ACTIVITY: Starting with the line that has "Problem: Should L10V/Q56D be avoided?" and finishing with the line that has "Problem: What is the expected affinity change for the F7D", set down each line below exactly. Pictures are not copied.

DATA IN THIS EXERCISE:
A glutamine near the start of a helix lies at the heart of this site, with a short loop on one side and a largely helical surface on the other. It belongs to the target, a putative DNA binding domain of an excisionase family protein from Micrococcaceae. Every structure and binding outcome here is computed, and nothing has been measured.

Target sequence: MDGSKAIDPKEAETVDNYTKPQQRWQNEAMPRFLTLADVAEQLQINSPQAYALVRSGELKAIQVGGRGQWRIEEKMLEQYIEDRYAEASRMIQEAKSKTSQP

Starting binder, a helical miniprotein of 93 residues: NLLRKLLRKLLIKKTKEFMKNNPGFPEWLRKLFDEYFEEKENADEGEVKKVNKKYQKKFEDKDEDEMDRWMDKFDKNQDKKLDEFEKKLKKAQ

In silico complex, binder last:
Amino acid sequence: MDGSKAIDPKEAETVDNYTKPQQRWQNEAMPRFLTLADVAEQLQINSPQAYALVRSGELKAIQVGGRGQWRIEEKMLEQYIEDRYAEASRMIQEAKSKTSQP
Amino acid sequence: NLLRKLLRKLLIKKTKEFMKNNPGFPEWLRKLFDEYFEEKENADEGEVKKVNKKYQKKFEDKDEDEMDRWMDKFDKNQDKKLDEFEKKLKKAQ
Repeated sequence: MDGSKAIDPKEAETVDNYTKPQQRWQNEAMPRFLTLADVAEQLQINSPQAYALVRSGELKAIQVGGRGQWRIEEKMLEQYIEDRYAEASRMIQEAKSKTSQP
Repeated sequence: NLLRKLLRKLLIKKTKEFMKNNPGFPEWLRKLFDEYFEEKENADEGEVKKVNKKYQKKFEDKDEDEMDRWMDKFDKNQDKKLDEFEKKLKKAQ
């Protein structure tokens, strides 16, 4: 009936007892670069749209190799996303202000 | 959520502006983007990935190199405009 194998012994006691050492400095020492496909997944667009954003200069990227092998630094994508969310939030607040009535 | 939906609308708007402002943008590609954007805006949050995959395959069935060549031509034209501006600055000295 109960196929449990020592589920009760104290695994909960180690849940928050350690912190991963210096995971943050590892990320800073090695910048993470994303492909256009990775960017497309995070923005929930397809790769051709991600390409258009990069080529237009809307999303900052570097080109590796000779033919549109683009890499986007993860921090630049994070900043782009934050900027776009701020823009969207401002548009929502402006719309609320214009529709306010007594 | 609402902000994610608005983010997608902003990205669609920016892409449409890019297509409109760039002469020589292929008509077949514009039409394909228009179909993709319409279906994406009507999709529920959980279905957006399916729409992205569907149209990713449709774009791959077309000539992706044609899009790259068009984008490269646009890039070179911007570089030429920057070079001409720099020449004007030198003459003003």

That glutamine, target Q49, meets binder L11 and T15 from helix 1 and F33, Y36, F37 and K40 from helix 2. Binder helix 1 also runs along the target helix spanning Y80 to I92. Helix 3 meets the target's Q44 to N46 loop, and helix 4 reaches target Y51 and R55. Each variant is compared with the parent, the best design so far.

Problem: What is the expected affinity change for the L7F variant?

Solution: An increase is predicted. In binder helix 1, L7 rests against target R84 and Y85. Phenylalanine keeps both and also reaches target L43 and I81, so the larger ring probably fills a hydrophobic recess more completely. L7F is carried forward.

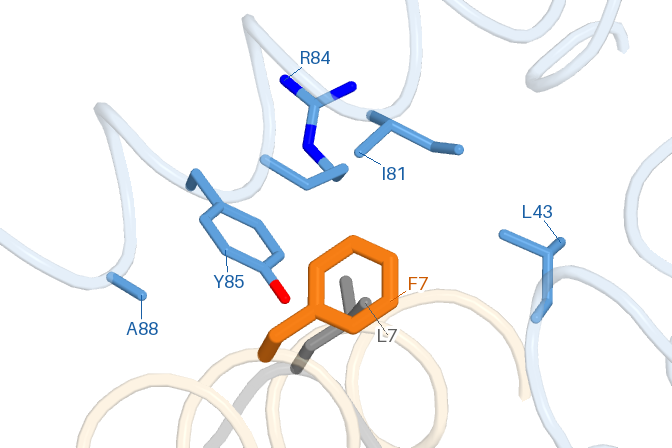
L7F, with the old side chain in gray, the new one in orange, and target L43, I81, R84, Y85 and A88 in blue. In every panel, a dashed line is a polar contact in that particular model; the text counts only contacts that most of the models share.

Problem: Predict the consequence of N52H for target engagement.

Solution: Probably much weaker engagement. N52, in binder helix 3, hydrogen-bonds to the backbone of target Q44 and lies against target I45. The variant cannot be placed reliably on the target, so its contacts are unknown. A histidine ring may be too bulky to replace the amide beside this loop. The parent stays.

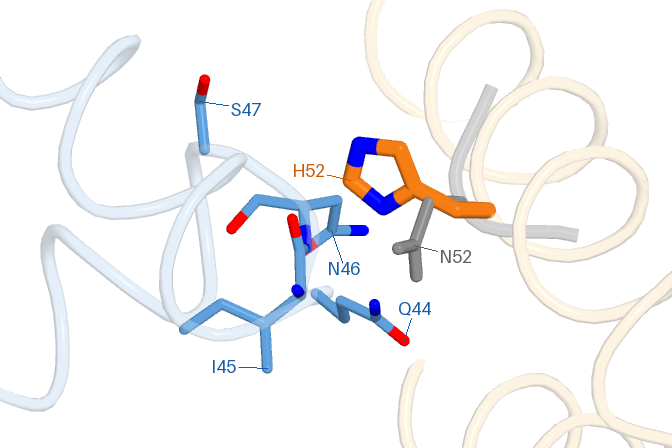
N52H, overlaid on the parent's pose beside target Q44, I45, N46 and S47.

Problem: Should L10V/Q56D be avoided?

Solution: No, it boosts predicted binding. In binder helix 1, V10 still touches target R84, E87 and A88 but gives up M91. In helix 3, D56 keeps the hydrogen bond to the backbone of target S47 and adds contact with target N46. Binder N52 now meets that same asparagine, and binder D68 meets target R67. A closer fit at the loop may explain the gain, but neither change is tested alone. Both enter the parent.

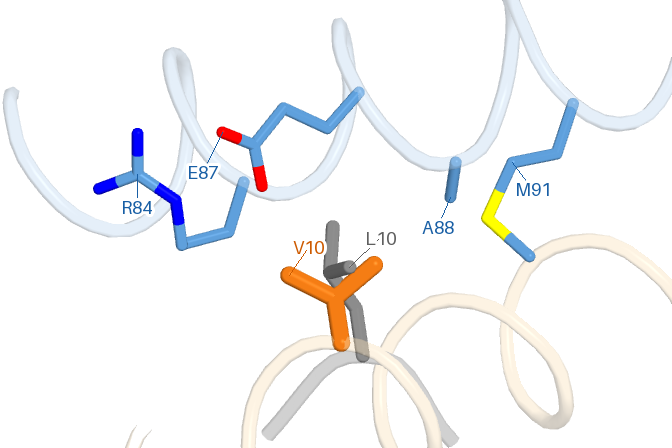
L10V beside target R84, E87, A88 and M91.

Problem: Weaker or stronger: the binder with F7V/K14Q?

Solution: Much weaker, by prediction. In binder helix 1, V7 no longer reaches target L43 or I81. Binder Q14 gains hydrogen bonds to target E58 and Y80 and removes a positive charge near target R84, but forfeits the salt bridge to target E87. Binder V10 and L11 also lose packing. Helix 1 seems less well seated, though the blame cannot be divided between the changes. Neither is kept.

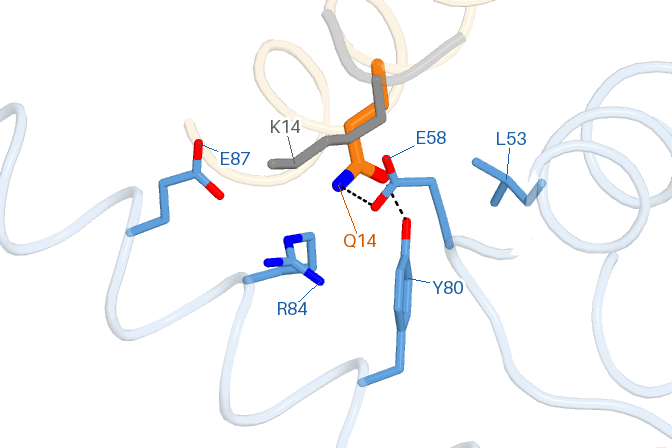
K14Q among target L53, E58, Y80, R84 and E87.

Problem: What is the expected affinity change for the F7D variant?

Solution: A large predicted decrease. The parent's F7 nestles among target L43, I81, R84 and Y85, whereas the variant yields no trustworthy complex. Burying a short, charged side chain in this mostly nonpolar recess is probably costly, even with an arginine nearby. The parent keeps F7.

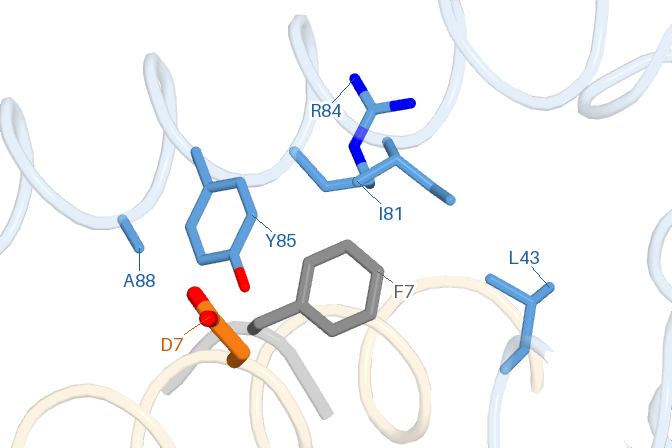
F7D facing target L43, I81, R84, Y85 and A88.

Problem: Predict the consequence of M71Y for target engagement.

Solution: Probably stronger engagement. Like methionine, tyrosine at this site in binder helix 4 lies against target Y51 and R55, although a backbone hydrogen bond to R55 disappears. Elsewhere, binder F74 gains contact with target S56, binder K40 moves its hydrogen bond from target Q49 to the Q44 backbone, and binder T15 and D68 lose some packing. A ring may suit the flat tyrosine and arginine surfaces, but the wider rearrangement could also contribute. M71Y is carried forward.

THE COMPLETED TASK:
Problem: Should L10V/Q56D be avoided?

Solution: No, it boosts predicted binding. In binder helix 1, V10 still touches target R84, E87 and A88 but gives up M91. In helix 3, D56 keeps the hydrogen bond to the backbone of target S47 and adds contact with target N46. Binder N52 now meets that same asparagine, and binder D68 meets target R67. A closer fit at the loop may explain the gain, but neither change is tested alone. Both enter the parent.

L10V beside target R84, E87, A88 and M91.

Problem: Weaker or stronger: the binder with F7V/K14Q?

Solution: Much weaker, by prediction. In binder helix 1, V7 no longer reaches target L43 or I81. Binder Q14 gains hydrogen bonds to target E58 and Y80 and removes a positive charge near target R84, but forfeits the salt bridge to target E87. Binder V10 and L11 also lose packing. Helix 1 seems less well seated, though the blame cannot be divided between the changes. Neither is kept.

K14Q among target L53, E58, Y80, R84 and E87.

Problem: What is the expected affinity change for the F7D variant?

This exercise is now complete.